Today begins the last week of my six-week hiatus from work. I return next Monday.
These last several weeks have been the roughest times I’ve been through in quite some time, and I’m amazed that I’ve been able to persevere. Ever since my day in the looney bin, I’ve been trying to take things one day a a time, one step at a time. Some days are better than others, yet the universe keeps pushing me forward. I feel a sort of disconnect with the world, though. After having not worked in nearly two months, I feel like I’ve been away from my students and co-workers/friends forever, as if I’ve been gone a year instead of just several weeks. In fact, the last couple nights I’ve had some crazy dreams involving going back to work. I assume the interpretation is that I’m somehow uneasy or anxious about going back. And I am, but realistically I know it’s for the best, and that I’ll be back into my old routine within a few days. Going to therapy and leaning on others, I know I have the tools to cope with the inevitable stresses of life without crashing as I did a few weeks ago. I’m still on the road, but recovery seems to get closer and closer every day.

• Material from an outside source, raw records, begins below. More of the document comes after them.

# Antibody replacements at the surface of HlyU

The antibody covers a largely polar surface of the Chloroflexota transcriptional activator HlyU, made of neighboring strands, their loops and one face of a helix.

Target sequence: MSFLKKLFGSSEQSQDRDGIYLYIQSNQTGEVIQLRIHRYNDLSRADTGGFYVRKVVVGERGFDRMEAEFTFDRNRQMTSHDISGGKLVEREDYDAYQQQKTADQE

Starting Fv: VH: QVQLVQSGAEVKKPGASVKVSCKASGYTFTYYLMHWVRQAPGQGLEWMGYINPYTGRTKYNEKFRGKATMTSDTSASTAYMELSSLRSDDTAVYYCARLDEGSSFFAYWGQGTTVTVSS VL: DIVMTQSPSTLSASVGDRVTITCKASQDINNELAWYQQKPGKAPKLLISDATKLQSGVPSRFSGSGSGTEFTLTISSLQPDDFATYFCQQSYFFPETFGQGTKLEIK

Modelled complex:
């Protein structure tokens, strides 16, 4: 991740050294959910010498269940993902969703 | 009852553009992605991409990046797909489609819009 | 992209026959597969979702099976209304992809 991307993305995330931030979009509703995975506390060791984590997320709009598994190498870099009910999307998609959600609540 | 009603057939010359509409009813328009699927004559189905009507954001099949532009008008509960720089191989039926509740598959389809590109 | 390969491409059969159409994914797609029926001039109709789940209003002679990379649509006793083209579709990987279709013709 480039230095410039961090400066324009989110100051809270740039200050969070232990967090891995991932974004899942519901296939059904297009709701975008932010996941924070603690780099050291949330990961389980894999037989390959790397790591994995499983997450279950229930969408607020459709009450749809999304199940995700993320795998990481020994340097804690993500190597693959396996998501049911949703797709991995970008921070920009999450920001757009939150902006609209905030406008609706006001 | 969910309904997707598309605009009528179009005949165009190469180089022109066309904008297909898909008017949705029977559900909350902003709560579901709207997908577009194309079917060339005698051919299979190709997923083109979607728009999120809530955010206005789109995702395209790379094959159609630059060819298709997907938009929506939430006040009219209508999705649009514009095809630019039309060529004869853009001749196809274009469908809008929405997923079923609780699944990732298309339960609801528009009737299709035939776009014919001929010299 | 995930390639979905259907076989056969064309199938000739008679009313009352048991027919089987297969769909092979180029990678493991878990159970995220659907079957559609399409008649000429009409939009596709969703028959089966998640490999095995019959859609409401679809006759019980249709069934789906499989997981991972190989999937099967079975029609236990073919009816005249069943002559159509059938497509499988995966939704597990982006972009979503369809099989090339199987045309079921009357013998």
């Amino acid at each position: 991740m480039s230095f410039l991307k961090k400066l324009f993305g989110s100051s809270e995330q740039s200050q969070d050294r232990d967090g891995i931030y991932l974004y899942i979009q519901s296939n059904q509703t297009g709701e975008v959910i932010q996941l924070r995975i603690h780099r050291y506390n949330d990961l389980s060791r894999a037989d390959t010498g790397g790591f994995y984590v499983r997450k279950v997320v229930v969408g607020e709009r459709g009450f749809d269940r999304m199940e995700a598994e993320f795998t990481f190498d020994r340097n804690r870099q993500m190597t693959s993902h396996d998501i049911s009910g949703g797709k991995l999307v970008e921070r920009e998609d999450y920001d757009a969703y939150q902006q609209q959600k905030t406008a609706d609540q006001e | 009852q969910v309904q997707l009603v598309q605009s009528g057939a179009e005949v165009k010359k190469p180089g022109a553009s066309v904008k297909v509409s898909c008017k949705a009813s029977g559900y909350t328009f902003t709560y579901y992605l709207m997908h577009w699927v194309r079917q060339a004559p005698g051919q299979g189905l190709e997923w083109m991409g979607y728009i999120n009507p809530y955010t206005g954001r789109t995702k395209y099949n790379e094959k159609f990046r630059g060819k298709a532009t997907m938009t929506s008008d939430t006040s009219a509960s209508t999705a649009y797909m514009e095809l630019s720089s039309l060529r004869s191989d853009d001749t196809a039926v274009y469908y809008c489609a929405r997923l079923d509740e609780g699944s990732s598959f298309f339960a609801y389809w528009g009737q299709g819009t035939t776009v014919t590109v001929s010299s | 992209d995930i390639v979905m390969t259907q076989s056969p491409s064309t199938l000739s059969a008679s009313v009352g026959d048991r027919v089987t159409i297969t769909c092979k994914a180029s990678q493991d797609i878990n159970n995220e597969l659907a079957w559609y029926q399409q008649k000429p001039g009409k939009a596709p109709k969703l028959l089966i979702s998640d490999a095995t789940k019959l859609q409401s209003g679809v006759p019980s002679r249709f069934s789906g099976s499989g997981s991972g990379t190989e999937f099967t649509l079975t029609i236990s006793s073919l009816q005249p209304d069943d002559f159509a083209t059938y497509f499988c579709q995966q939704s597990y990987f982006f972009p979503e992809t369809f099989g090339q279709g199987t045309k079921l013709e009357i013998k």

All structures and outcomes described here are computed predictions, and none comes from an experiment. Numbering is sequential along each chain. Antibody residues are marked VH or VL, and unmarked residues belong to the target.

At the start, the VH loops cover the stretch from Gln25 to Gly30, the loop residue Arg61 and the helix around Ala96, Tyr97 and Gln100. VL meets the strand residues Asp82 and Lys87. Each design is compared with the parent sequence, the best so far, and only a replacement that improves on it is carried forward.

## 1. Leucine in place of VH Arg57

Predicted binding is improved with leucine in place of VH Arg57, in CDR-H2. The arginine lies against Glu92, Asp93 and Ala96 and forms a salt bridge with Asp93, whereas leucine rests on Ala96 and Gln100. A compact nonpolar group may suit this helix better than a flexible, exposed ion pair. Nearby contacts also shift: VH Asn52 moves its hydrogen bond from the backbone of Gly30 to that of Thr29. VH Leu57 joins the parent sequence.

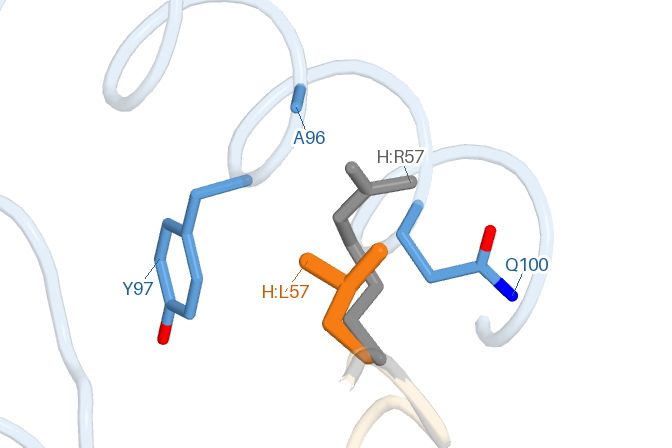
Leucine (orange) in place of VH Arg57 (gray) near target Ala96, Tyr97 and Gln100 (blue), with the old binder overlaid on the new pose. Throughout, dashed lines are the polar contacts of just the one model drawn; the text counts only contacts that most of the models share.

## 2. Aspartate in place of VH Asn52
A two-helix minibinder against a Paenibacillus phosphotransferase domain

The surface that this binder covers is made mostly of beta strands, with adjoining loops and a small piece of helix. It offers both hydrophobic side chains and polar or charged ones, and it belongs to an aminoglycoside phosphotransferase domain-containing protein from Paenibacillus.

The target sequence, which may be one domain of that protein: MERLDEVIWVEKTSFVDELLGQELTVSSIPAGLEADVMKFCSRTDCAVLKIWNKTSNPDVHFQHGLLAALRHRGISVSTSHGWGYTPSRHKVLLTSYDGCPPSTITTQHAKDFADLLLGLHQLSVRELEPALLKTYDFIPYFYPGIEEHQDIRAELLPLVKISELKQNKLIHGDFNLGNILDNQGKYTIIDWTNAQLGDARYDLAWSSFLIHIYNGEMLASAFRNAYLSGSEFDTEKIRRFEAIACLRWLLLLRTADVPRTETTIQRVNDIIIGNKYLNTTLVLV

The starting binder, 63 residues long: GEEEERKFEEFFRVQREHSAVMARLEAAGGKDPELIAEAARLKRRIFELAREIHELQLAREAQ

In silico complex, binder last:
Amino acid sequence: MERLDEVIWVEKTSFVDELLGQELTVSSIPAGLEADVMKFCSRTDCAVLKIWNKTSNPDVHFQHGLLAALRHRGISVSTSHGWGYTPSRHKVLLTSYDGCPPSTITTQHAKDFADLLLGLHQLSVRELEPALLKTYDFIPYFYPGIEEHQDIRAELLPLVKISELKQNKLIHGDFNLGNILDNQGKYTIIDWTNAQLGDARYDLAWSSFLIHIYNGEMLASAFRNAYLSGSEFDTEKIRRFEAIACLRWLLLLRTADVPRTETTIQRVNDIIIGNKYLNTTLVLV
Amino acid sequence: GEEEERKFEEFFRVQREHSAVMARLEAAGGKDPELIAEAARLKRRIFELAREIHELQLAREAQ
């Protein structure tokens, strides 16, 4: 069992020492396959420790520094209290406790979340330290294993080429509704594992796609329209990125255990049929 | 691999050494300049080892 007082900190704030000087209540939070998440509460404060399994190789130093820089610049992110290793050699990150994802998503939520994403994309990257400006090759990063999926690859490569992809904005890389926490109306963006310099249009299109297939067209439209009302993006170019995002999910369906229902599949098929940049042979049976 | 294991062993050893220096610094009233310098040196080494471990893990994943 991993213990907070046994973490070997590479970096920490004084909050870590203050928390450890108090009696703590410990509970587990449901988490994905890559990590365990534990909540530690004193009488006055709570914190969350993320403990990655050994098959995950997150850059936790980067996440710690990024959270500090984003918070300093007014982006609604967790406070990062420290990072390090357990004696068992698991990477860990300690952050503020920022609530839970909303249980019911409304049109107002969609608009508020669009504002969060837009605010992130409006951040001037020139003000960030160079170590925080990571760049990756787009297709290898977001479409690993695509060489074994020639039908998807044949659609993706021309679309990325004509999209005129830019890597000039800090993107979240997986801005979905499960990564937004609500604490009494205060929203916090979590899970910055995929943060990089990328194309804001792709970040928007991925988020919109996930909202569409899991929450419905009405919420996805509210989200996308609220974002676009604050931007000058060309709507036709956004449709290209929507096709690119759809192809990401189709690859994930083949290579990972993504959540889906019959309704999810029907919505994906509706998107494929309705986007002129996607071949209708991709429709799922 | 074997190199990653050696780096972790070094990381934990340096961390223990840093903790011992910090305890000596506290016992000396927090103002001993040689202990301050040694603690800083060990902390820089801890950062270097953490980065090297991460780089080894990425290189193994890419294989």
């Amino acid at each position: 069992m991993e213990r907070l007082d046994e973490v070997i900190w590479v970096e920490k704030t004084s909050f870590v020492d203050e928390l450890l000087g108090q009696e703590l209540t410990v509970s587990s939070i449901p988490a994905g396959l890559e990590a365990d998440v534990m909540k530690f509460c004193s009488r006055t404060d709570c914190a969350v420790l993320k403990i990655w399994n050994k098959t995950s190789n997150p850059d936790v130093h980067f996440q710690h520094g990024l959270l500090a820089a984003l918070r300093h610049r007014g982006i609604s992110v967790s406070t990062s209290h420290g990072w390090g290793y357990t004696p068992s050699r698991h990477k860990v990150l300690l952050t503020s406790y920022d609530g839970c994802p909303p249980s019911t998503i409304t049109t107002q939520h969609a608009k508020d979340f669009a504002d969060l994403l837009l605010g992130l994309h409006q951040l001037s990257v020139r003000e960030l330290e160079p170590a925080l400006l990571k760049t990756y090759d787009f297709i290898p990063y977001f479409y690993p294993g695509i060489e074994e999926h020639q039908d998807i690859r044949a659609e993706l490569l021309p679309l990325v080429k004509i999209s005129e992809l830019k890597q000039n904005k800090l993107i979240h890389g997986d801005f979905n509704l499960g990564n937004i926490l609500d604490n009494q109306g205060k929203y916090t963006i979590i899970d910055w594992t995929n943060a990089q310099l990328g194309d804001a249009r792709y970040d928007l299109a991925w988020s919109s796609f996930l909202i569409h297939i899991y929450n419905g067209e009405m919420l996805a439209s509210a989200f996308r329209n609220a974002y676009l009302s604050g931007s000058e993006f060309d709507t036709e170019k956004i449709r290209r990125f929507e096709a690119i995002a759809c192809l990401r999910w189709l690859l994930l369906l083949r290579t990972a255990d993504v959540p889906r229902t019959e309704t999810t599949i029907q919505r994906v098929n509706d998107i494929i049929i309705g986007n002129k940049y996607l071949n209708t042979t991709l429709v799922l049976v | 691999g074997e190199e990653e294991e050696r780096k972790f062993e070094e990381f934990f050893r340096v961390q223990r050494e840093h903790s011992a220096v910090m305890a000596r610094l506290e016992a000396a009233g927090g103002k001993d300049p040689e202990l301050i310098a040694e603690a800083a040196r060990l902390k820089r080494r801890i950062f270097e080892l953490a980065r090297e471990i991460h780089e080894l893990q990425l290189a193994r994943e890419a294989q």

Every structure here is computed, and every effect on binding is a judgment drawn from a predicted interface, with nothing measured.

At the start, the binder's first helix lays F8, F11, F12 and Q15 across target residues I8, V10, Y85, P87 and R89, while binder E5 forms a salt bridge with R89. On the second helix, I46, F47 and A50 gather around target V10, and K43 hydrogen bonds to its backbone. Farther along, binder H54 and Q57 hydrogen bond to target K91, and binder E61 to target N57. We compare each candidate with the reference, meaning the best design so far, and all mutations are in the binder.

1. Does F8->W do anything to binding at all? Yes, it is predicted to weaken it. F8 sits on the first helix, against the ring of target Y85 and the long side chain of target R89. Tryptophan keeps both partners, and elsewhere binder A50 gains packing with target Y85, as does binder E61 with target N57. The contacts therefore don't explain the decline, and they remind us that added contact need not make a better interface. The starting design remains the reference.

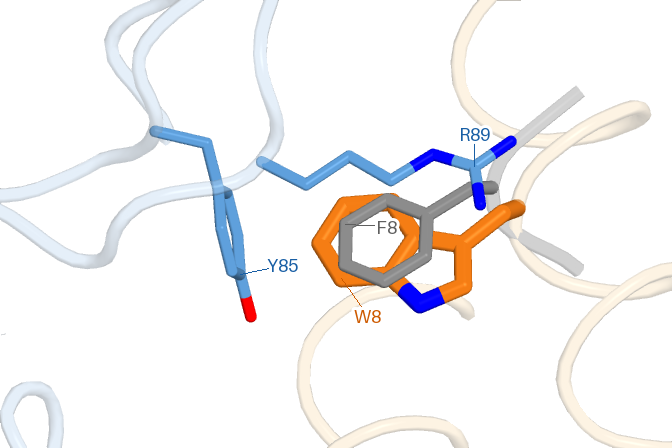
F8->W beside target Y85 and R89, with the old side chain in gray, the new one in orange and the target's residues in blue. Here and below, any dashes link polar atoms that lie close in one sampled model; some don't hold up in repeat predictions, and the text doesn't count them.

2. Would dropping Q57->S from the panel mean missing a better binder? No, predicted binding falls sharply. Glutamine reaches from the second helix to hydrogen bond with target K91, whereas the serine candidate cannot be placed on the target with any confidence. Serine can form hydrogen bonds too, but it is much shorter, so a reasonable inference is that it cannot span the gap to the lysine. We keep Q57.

What’s interesting is that I find myself listening to Eminem’s Relapse album pretty often nowadays. I know the songs are largely satirical and negative, but I just really identify with them right now. To me, the album sorta reflects everything I’ve been going through emotionally over the last two-and-a-half-months. The metaphors may be extreme — I don’t fantasize about being a serial killer, for instance — but I nonetheless relate to the album’s my-mind’s-fucked-up theme. And by “fucked up mind”, I mean my ongoing battle with depression, a battle that I’ve really come to recognize during this hiatus. Listening to Relapse is oddly soothing to me, because it reminds me that I’m not alone in fighting these demons. (Besides that, despite Eminem’s displeasure with the album, I think it’s got some great beats, and I love Eminem’s accents and various flows.) The constant mention of drugs and pills and meds speak to me as well, as I’m on track for those as well.
Ironically, though, as much as I identify with Relapse, I don’t want to have a relapse of my own. I admit to having little ones, but I’m fighting back against the major kind. But, I know, one day at a time. I feel like The Little Engine That Could.